Cardiac ultrasound – helps excluding other causes they cause heart failure. There is no specific sonographic features of myocarditis. May occur, however, a reduction in contractility, increased left ventricular volume and shape. It can detect whether the presence of a thrombus in the left ventricle, an aneurysm or pericarditis.
MRI can be used as a diagnostic test consecutively after a suspected myocarditis and also can be used to locate areas of endomyocardial biopsy.
Coronary angiography is performed in order to exclude coronary artery disease in cases presenting as myocardial infarction with specific ECG changes and enzyme increases.
Endomyocardial biopsy is the gold standard for diagnosis, but it is not indicated in all patients because the sensitivity is low.
Patients with mild myocardial involvement will evolve favorably, those with advanced dysfunction will have different evolution: one-third will remain with cardiac dysfunction, 25% will require transplant or will die, others will recover completely.
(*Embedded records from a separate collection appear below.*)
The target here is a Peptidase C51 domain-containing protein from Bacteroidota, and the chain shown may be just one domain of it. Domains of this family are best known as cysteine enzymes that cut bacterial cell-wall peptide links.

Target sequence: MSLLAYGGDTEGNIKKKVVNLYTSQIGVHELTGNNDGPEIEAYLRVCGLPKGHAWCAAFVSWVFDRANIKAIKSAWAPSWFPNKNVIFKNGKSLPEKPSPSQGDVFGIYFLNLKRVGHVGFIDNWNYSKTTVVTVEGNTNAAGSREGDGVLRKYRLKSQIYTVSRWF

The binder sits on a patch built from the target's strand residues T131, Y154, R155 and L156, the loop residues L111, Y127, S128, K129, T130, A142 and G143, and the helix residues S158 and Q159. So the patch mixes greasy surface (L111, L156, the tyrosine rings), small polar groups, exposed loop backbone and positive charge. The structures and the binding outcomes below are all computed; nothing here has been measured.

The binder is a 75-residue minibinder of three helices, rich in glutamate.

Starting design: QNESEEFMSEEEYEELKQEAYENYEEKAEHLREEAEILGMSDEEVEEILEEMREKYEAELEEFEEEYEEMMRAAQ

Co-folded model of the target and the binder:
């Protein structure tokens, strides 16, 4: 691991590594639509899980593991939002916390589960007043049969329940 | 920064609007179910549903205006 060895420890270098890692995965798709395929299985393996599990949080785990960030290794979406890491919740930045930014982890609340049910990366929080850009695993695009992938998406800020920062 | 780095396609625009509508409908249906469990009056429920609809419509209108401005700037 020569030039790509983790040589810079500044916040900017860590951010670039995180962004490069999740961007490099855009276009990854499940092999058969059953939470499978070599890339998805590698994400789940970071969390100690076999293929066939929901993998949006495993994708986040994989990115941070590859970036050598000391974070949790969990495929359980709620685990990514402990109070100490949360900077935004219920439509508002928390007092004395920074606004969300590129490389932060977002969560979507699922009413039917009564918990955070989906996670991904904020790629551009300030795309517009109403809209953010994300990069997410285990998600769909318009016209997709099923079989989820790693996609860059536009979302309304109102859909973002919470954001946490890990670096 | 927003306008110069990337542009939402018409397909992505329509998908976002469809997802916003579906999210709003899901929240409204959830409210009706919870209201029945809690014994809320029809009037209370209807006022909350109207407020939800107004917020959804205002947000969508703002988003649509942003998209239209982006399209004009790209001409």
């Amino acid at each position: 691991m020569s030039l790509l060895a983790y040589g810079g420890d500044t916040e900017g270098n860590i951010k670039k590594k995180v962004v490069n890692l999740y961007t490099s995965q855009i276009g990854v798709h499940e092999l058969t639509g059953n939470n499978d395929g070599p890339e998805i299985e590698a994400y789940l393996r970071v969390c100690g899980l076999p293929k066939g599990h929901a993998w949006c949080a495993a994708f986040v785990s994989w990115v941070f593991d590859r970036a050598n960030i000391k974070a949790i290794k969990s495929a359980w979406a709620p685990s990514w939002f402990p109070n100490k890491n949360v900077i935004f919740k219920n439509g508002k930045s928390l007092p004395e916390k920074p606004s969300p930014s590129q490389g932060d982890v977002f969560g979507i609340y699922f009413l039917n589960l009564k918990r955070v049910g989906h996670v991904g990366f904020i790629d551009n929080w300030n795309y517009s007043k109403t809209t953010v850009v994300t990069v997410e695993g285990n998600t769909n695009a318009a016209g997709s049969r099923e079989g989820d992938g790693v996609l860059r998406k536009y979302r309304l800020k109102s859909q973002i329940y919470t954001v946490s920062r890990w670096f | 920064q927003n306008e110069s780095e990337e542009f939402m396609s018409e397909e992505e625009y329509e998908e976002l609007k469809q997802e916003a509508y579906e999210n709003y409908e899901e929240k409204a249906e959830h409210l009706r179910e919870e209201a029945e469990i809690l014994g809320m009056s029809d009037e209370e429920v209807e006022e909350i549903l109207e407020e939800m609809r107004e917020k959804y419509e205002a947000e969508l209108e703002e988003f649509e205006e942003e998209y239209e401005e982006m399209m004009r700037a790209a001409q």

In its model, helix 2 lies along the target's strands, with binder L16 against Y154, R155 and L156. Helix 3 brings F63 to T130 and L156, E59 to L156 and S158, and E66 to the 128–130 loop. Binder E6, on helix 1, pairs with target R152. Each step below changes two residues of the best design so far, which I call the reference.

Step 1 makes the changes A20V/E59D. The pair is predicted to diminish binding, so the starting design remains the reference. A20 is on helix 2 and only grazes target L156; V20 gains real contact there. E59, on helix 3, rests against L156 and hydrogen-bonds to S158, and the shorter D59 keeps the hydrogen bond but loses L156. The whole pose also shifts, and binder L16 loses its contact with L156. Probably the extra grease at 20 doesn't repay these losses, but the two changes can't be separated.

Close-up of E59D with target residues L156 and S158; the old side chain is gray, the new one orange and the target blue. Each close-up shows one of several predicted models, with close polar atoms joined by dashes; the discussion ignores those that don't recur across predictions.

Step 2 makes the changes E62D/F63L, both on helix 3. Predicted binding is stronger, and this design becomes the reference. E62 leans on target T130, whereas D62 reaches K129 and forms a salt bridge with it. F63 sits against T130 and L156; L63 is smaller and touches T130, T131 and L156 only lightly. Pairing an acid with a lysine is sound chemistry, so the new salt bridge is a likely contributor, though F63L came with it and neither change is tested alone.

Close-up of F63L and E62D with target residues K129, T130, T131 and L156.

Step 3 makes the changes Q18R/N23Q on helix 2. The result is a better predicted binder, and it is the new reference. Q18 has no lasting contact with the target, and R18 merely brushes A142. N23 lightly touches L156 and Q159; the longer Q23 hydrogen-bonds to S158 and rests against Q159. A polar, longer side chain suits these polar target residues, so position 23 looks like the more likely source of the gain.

Can recover completely even those who needed mechanical support.
There is currently no specific treatment proved for myocarditis. Treatment is mainly a supportive one.
Patients will be followed up in the hospital, will stay at rest and completely avoid significant efforts.
Treatment of heart failure is through the use of ACE inhibitors (or angiotensin receptor antagonists), beta blockers, diuretics and possible vasodilators. Digoxin is administered with caution, as it may favor the onset of arrhythmias. If there are aneurysms, thrombosis, atrial fibrillation, embolic episodes it will be needed anticoagulant treatment. Arrhythmias should be treated according to the case and temporarily can be implanted a pacemaker in patients with symptomatic bradycardia or total heart block.
Avoid NSAIDs in the acute phase because they can exacerbate inflammation and increase mortality.
Controversial therapies: immunomodulatory therapy (immunosuppression, linked immunosorbent, passive immunization), antiviral therapy (ribavirin, interferon), antiviral vaccination.